EXERCISE MATERIALS ▸
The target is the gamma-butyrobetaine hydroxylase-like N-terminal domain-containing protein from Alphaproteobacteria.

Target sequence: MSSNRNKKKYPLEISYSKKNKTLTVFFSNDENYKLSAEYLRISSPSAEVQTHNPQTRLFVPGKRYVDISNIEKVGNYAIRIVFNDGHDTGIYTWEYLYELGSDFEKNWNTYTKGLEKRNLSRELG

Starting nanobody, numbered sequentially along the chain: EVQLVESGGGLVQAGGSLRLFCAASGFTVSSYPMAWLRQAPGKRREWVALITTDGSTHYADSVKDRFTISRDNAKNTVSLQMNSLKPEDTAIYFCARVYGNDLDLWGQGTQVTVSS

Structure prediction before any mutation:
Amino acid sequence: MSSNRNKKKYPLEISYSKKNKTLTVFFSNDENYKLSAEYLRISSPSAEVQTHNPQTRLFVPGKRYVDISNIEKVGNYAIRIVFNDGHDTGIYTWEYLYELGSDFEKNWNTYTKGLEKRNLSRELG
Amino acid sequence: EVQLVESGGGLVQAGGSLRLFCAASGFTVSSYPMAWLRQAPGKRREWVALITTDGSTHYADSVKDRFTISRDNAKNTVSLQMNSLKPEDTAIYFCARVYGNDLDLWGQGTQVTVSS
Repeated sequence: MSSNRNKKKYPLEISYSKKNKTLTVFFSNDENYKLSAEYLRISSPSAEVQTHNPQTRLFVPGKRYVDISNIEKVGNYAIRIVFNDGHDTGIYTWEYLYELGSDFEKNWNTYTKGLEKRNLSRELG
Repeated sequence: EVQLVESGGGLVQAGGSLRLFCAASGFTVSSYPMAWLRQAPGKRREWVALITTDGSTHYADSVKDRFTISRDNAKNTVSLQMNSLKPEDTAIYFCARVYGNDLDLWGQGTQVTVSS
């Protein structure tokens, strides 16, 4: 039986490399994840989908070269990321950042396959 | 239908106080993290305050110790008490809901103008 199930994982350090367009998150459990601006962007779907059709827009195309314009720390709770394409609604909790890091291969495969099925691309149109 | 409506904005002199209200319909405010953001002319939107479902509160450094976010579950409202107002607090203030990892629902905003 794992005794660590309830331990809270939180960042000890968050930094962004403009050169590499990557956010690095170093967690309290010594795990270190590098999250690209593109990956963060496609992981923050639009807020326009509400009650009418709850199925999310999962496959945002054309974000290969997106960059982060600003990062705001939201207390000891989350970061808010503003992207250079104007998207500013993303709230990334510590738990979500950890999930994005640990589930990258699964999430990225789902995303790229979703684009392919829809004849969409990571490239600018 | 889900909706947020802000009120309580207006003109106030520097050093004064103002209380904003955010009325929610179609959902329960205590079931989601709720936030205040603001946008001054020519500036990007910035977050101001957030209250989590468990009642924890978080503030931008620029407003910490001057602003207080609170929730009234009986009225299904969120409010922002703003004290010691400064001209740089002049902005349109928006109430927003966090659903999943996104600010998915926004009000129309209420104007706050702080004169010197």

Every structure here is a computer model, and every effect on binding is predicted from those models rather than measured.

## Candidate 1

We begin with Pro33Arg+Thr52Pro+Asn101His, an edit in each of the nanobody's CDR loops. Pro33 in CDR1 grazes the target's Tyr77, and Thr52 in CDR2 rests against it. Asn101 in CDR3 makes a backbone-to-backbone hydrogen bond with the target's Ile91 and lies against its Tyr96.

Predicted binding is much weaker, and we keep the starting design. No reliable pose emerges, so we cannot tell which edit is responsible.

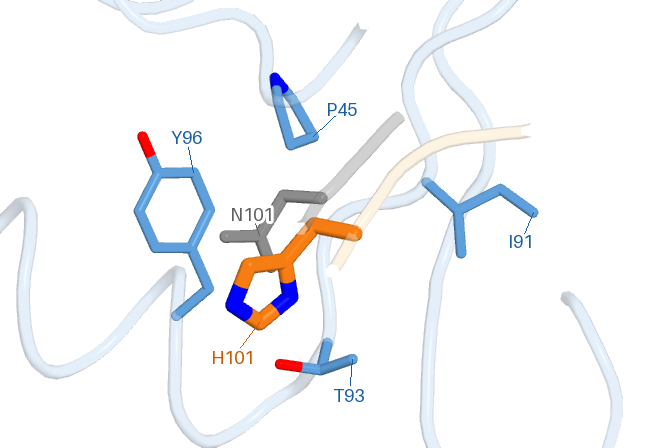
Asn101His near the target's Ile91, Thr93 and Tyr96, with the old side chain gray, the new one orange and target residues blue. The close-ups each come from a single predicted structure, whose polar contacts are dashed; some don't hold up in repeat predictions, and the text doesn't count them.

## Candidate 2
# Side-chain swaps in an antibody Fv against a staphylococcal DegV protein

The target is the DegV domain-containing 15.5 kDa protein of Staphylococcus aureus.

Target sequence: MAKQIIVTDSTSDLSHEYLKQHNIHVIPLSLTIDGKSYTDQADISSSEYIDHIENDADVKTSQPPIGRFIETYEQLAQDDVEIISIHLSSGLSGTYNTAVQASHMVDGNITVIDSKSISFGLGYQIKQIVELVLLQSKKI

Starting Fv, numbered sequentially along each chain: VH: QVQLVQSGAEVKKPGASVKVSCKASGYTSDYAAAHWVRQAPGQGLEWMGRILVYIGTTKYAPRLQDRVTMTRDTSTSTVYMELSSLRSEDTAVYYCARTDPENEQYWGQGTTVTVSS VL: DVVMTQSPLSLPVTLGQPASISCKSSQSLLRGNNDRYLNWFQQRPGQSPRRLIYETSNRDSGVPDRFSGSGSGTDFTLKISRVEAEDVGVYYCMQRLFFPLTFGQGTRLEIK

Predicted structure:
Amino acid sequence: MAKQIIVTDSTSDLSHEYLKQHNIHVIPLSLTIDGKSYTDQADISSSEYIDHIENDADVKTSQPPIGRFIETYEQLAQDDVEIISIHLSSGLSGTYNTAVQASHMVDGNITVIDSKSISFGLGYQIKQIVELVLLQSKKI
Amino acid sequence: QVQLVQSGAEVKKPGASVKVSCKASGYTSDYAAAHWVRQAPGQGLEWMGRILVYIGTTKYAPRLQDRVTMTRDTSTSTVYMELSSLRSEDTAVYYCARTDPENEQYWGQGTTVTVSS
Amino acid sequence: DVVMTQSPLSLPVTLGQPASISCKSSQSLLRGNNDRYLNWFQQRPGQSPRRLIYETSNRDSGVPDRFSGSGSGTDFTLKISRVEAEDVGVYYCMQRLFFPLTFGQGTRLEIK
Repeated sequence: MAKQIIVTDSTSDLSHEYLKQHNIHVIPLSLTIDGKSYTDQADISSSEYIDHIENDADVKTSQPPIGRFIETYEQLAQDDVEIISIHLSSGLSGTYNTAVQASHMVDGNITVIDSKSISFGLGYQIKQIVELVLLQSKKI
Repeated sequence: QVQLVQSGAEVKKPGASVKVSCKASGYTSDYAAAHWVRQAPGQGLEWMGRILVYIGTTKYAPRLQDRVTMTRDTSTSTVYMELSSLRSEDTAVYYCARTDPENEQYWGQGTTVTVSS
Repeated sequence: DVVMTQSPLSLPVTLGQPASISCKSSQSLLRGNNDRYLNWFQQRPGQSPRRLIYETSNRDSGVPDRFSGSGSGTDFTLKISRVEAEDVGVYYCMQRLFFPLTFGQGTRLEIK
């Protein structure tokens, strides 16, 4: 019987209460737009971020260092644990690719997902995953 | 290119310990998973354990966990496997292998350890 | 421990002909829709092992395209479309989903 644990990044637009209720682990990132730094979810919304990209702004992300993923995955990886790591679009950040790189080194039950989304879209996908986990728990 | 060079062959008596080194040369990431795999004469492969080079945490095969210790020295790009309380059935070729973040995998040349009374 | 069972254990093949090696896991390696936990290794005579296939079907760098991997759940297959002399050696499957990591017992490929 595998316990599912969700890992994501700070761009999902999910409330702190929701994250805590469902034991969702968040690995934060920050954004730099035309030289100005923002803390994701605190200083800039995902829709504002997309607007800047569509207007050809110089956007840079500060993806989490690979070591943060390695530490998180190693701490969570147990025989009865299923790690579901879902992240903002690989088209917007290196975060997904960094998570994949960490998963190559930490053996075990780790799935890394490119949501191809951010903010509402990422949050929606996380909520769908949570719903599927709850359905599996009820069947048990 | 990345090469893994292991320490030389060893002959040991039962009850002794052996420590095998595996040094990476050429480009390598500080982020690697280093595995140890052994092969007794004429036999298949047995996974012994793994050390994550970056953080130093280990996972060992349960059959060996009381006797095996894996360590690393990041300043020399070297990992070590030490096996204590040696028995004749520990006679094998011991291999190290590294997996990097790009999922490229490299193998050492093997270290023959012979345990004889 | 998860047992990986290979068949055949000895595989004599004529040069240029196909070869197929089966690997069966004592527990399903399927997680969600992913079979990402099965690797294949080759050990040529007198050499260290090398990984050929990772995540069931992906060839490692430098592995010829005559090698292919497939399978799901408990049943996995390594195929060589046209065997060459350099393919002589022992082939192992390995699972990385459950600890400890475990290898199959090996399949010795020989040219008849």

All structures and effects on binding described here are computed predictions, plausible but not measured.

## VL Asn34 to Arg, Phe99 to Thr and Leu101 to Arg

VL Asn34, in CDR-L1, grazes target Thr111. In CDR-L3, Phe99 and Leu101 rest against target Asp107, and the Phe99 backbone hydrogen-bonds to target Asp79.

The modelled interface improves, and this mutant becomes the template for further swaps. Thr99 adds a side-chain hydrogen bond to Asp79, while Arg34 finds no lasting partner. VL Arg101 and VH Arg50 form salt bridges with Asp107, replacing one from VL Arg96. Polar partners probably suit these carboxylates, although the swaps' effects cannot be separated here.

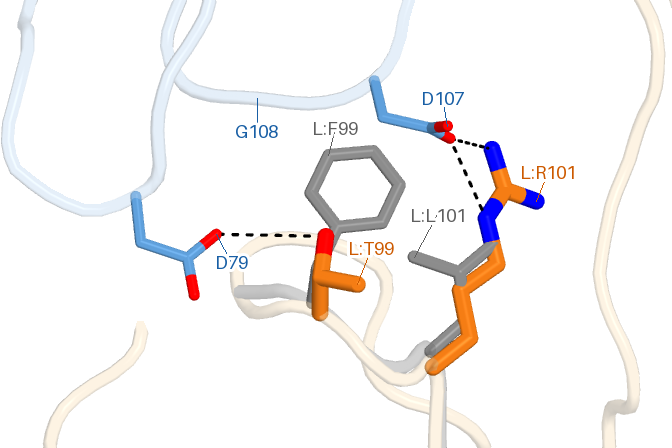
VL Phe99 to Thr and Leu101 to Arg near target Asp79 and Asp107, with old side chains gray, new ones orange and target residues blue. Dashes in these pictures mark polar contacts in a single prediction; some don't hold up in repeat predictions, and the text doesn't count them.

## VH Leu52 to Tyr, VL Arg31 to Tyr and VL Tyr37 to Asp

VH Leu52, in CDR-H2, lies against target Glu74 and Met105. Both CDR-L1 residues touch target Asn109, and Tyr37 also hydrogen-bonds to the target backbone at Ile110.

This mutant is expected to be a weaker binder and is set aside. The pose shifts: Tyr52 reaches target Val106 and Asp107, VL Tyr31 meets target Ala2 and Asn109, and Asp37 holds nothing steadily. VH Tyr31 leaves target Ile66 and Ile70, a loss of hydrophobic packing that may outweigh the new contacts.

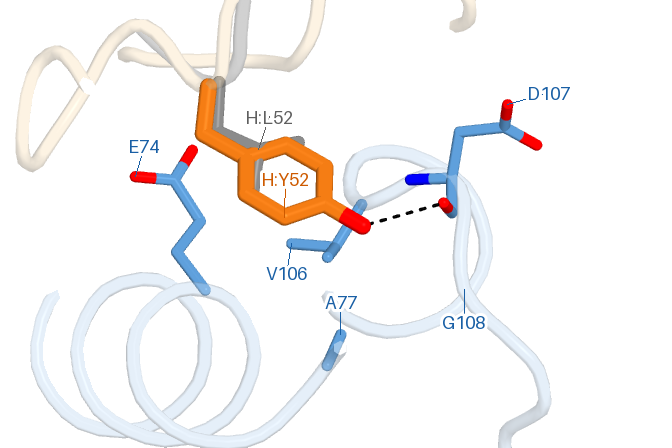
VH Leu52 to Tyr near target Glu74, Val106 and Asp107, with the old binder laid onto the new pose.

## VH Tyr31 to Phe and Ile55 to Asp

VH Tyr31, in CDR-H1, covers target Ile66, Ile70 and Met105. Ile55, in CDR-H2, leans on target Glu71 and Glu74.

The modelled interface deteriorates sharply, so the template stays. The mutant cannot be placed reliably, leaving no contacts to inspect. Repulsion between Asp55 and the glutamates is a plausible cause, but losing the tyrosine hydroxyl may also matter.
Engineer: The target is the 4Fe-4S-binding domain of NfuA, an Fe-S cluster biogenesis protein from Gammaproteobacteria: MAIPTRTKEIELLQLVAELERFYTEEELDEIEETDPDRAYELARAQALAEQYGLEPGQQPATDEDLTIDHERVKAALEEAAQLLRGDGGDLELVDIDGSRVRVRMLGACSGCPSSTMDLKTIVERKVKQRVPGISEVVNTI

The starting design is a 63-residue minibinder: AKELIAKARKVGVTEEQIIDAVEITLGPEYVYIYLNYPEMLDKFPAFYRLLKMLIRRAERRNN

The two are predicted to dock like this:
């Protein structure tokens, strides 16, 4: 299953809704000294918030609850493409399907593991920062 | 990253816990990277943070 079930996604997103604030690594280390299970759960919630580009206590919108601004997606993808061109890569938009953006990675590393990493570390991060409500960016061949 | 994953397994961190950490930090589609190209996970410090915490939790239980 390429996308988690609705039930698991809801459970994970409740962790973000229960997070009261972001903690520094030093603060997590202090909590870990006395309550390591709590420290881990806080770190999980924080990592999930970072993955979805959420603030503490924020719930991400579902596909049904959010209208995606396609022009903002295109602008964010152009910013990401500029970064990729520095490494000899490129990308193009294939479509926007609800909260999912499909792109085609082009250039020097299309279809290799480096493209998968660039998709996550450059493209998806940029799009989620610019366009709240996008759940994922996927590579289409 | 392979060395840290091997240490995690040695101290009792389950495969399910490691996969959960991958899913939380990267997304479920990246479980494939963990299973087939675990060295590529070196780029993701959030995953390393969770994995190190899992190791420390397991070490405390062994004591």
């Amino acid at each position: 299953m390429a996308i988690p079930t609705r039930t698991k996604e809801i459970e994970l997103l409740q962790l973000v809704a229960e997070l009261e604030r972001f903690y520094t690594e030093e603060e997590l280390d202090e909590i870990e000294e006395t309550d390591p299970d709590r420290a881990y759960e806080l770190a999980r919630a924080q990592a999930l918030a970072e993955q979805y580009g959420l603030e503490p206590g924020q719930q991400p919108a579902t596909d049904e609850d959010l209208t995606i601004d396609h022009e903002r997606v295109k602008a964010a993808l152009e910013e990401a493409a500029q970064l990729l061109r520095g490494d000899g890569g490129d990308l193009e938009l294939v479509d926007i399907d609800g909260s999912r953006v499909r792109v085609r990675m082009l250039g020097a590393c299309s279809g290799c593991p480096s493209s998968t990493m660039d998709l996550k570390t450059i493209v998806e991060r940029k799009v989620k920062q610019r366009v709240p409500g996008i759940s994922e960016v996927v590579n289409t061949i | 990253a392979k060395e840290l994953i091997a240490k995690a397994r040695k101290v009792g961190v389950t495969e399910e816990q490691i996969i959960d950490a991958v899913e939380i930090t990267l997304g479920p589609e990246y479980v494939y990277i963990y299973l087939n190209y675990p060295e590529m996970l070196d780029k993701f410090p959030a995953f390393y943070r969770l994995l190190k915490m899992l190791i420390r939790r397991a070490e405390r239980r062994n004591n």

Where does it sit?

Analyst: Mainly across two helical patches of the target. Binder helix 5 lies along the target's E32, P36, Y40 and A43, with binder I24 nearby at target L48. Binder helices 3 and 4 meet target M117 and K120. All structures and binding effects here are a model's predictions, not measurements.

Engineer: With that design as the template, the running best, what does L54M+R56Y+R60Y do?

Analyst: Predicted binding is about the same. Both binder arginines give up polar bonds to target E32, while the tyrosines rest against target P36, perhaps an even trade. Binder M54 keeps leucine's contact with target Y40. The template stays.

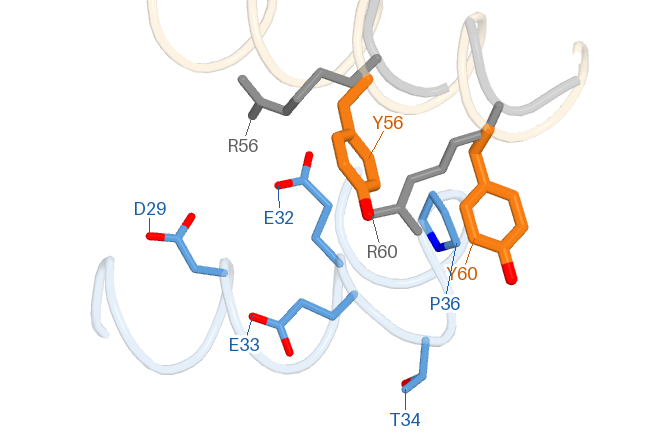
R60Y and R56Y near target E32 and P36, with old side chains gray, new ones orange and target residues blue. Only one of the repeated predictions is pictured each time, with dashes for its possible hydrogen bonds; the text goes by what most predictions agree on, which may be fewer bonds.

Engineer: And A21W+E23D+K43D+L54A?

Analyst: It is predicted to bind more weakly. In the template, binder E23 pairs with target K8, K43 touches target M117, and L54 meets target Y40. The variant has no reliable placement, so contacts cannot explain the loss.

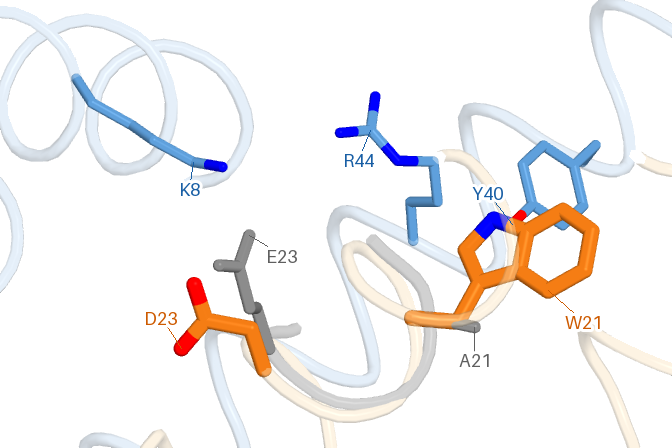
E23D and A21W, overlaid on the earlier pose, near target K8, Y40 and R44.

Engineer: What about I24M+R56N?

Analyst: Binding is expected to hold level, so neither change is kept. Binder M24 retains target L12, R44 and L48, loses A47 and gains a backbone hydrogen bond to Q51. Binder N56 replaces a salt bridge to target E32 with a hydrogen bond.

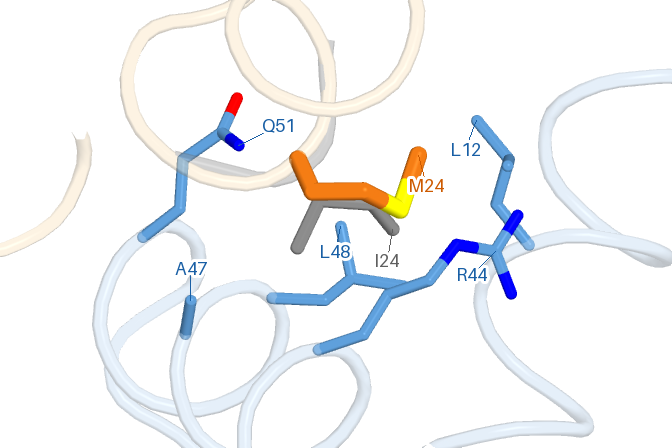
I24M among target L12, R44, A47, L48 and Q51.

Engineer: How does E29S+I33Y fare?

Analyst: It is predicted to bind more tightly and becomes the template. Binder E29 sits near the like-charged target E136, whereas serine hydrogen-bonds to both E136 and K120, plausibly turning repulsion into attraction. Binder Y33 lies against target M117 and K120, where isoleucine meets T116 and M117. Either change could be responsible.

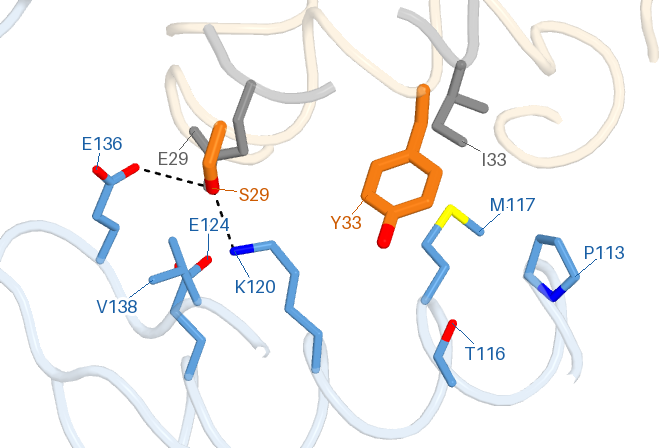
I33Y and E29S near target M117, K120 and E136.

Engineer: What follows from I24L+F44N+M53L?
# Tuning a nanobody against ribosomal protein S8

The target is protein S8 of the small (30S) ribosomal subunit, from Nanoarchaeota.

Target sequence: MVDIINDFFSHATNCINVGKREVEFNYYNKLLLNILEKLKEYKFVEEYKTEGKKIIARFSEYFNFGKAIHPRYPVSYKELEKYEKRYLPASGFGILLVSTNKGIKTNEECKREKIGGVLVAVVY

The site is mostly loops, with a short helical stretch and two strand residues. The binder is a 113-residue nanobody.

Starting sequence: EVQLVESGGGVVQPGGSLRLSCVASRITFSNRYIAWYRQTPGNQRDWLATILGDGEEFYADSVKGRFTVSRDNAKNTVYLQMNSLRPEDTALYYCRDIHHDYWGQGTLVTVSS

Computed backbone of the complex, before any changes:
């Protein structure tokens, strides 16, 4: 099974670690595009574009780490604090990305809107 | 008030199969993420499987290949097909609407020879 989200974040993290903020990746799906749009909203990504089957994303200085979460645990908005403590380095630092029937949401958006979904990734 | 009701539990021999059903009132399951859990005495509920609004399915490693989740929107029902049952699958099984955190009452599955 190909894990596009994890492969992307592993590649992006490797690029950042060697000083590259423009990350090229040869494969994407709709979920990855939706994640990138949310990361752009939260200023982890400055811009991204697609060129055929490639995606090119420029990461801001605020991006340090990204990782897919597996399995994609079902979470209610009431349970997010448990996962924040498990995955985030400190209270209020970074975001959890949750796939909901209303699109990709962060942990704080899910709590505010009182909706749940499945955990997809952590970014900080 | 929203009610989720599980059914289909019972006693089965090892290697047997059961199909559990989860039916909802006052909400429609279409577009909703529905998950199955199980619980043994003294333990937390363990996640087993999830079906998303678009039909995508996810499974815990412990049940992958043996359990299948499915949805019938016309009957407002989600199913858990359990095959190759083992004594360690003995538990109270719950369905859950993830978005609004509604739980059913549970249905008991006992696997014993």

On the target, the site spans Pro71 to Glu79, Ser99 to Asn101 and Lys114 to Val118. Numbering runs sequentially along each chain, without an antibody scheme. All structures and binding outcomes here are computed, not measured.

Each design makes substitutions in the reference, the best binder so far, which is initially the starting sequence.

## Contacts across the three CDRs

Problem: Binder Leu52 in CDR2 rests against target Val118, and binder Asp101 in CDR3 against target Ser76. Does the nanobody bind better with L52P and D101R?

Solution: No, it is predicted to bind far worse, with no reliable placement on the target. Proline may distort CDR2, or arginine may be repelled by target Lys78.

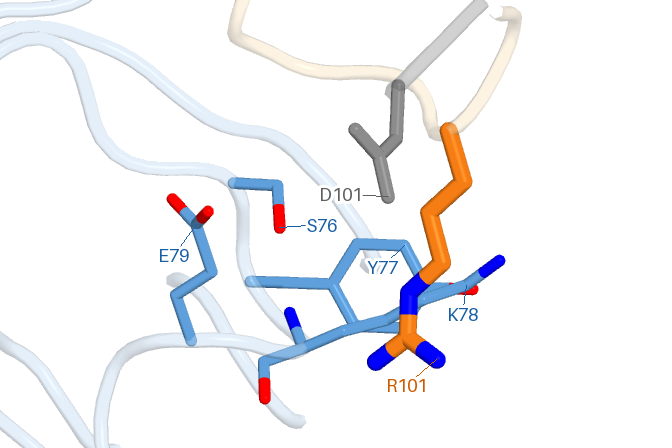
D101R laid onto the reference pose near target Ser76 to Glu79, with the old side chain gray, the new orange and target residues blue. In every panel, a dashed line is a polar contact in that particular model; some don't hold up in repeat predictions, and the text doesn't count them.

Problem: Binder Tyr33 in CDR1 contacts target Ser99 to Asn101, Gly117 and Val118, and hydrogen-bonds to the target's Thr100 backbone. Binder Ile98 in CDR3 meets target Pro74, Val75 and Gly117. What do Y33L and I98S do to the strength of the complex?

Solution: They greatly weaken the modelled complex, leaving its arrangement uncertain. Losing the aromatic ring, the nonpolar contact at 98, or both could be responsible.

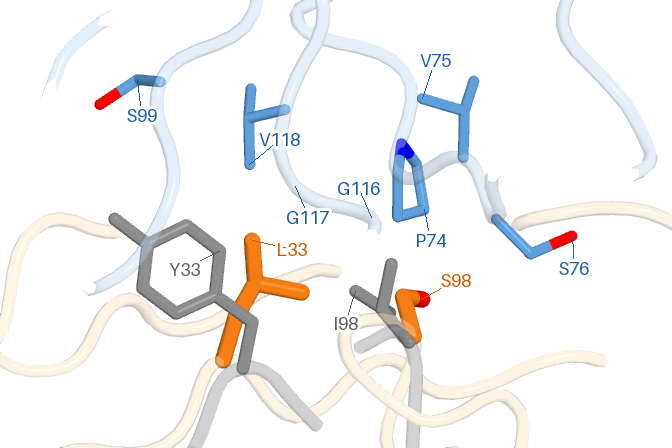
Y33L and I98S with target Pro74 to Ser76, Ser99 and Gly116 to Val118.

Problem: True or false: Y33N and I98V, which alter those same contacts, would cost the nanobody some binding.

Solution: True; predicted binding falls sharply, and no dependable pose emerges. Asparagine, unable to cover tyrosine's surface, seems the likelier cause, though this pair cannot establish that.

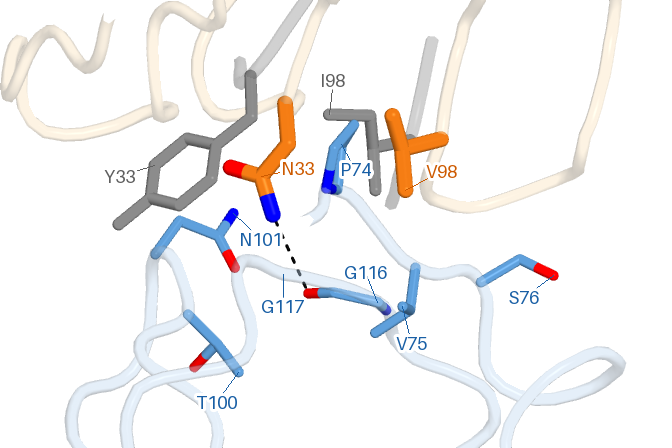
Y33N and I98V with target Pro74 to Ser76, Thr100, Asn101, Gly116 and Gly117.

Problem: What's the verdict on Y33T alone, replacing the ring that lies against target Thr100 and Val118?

ACTIVITY ▸ Search the data above for the string "edit" and report each line that holds it.

RESULT OF THE TASK ▸
We begin with Pro33Arg+Thr52Pro+Asn101His, an edit in each of the nanobody's CDR loops. Pro33 in CDR1 grazes the target's Tyr77, and Thr52 in CDR2 rests against it. Asn101 in CDR3 makes a backbone-to-backbone hydrogen bond with the target's Ile91 and lies against its Tyr96.
Predicted binding is much weaker, and we keep the starting design. No reliable pose emerges, so we cannot tell which edit is responsible.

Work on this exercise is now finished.